PS: É preciso reconhecer que temos ainda um défice de especialistas. Na verdade, quando temos um problema de saúde que requer uma intervenção mais especializada, se não tivermos solução localmente, a tendência é procurar estes serviços na RDC. É o que se tem registado. Mas os programas de saúde concebidos começam a dar um sinal positivo. Foram montados dois grandes hospitais municipais no Maquela do Zombo e no Quimbele. E com isso, nos últimos dias, o fluxo de pessoas para a RDC, a partir daquele ponto, diminuiu. Os nossos irmãos do outro lado estão também agora a recorrer aos nossos serviços sanitários. Com isso, fica demonstrado que a vontade política da governação dá sinais para reverter esta situação. Sabemos que não é uma situação que se resolve de uma só vez. Como já referi, há determinadas especialidades que ainda não dispomos. É importante também lembrar que a deslocação à RDC acaba por ser um problema cultural.
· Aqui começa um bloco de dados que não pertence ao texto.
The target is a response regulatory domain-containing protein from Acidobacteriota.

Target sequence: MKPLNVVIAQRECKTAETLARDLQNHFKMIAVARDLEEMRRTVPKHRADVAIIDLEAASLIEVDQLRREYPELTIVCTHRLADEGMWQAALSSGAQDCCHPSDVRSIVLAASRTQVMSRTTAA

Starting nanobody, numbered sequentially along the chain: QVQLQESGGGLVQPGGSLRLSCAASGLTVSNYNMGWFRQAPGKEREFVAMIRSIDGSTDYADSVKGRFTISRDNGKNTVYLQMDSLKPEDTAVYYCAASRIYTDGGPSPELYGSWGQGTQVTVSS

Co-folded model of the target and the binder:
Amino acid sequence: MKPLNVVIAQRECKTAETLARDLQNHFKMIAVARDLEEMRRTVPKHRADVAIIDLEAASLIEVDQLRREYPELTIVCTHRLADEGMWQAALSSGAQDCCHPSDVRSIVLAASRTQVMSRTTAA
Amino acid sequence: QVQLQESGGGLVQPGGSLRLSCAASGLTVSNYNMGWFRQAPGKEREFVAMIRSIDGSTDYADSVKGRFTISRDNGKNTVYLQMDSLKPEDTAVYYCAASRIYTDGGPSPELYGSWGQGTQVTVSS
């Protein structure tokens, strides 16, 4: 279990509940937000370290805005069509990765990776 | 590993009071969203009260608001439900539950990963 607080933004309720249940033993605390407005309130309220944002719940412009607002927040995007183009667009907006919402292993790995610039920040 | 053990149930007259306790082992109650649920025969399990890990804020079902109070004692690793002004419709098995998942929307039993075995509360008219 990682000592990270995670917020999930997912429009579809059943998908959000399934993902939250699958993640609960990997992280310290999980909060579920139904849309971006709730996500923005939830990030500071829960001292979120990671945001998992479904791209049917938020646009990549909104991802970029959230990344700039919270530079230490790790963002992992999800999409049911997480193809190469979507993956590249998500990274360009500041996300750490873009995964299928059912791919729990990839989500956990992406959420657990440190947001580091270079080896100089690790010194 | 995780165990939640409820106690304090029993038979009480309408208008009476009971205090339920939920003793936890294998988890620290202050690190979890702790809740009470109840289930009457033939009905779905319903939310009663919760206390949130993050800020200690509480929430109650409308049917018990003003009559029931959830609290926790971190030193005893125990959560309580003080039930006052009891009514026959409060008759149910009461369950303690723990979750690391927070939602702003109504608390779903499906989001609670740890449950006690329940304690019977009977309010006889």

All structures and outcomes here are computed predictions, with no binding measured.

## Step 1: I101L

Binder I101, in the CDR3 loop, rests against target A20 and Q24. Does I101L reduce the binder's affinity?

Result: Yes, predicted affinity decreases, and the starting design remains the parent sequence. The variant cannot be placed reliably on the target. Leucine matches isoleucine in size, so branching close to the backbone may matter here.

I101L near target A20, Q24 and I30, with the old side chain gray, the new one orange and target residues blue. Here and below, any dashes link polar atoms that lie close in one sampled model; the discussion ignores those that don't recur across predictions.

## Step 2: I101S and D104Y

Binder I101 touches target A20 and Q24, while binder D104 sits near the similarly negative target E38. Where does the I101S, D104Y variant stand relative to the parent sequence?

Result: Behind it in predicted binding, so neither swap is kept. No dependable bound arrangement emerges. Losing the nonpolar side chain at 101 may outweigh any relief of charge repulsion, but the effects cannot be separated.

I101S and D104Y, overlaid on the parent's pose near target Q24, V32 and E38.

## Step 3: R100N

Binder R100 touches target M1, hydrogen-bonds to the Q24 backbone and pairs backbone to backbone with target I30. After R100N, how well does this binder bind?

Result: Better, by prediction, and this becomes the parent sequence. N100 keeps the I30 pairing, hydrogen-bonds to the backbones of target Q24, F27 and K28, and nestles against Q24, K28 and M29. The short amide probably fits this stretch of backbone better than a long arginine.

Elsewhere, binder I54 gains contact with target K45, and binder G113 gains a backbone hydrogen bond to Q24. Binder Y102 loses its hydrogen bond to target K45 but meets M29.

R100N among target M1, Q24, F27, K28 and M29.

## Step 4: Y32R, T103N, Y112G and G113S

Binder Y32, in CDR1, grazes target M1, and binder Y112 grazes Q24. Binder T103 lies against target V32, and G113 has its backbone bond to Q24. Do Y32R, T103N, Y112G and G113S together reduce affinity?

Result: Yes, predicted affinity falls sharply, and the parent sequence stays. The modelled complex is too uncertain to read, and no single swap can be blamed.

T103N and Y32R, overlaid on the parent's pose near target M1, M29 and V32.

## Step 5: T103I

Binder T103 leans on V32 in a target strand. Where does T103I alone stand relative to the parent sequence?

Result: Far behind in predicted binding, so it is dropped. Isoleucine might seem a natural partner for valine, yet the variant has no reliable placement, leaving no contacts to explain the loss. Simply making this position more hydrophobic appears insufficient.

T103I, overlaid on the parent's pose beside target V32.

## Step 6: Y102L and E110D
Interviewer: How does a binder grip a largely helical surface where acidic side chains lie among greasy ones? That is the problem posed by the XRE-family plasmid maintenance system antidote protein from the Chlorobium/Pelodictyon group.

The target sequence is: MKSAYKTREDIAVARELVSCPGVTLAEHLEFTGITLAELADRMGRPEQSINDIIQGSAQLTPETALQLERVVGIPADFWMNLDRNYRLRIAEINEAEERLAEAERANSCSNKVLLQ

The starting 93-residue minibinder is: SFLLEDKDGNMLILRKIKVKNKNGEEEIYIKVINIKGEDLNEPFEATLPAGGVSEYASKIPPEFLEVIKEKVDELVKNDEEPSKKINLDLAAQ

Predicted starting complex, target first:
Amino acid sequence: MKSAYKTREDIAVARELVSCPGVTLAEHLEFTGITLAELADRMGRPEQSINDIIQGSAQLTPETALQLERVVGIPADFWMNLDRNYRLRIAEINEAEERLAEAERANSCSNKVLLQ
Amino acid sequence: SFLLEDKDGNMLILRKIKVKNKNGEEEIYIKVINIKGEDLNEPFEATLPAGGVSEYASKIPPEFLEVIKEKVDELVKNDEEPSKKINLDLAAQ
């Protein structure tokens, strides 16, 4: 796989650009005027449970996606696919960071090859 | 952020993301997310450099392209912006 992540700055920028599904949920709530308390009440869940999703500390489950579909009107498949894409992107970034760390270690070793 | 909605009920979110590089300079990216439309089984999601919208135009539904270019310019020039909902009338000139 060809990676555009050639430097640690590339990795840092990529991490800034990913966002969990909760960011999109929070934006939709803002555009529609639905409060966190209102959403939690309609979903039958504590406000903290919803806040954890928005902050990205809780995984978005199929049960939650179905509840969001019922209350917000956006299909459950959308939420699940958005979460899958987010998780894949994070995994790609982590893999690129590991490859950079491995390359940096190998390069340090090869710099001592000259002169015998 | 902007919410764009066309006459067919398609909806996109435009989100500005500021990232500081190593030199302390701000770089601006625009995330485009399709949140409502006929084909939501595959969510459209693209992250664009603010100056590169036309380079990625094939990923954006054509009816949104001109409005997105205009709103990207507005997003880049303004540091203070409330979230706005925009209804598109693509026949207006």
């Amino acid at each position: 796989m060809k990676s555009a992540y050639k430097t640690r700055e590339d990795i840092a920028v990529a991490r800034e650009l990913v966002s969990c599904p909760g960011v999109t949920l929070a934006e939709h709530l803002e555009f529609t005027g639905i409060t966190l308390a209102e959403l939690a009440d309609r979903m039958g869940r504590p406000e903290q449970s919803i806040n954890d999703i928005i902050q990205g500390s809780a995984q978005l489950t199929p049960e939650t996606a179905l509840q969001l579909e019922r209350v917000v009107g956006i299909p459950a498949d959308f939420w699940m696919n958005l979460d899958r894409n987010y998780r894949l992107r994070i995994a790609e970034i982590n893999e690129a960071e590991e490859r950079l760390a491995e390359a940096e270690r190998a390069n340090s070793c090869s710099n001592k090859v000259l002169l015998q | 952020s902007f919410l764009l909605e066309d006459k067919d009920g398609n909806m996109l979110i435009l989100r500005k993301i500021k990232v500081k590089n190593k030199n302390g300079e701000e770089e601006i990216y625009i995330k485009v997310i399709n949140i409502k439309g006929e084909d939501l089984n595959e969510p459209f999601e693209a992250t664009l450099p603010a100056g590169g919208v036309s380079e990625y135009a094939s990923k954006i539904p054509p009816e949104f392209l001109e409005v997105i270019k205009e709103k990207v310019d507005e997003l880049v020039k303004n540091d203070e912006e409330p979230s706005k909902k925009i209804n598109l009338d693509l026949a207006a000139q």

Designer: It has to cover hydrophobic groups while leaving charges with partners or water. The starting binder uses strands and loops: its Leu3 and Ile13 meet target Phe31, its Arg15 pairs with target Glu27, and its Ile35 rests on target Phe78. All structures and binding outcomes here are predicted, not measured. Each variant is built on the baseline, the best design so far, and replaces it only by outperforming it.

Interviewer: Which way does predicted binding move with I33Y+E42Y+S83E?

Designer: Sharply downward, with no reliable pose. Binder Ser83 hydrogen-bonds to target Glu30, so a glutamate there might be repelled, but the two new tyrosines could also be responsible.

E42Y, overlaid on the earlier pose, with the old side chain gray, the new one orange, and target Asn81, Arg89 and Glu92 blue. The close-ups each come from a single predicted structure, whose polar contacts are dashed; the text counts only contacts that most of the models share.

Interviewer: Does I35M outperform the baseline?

Não podemos ignorar, pois o cidadão do Uíge e do Zaire e até das Lundas se sentem próximos da RDC devido a laços históricos. Os cidadãos das referidas províncias, se forem à RDC, facilmente interagem com a equipa médica na sua língua materna. Por isso, tem sido um factor de atracção. Há, também, a facilidade de se encontrar com um familiar que o acolhe em sua residência. São vários factores que podem influenciar a ida destas pessoas à RDC.
JA: Em termos de unidades sanitárias, como o Uíge está servido?
PS: Penso que sim. O grande problema que temos é o défice de pessoal. Temos centros que se encontram fechados por falta de técnicos. Como sabe, os concursos são limitados e o pessoal que recrutamos não está à altura das nossas necessidades. Muitas vezes utilizamos os contratados, que também nem sempre são pagos de uma forma regular. Isto dificulta o funcionamento da rede sanitária, sobretudo nas zonas rurais.
JA: Quantos quadros são necessários para colmatar o défice no sector?
PS: É difícil dizer neste momento, porque deve ser visto em funçã dos centros que foram implantados. Mas o que sei é que ne- cessitamos de muitos. Se pudéssemos recrutar cerca de 900 poderíamos minimizar a demanda que existe neste momento. Em 2018, iniciamos um programa de especialização que permitiu enviar para Luanda 19 médicos, que estão integrados em serviços nos hospitais da capital. Daqui a três/quatro anos terminam a formação e serão reintegrados no sistema provincial.
Este ano, por exemplo, enviámos 22 médicos que se vão juntar aos 19. E será assim todos os anos.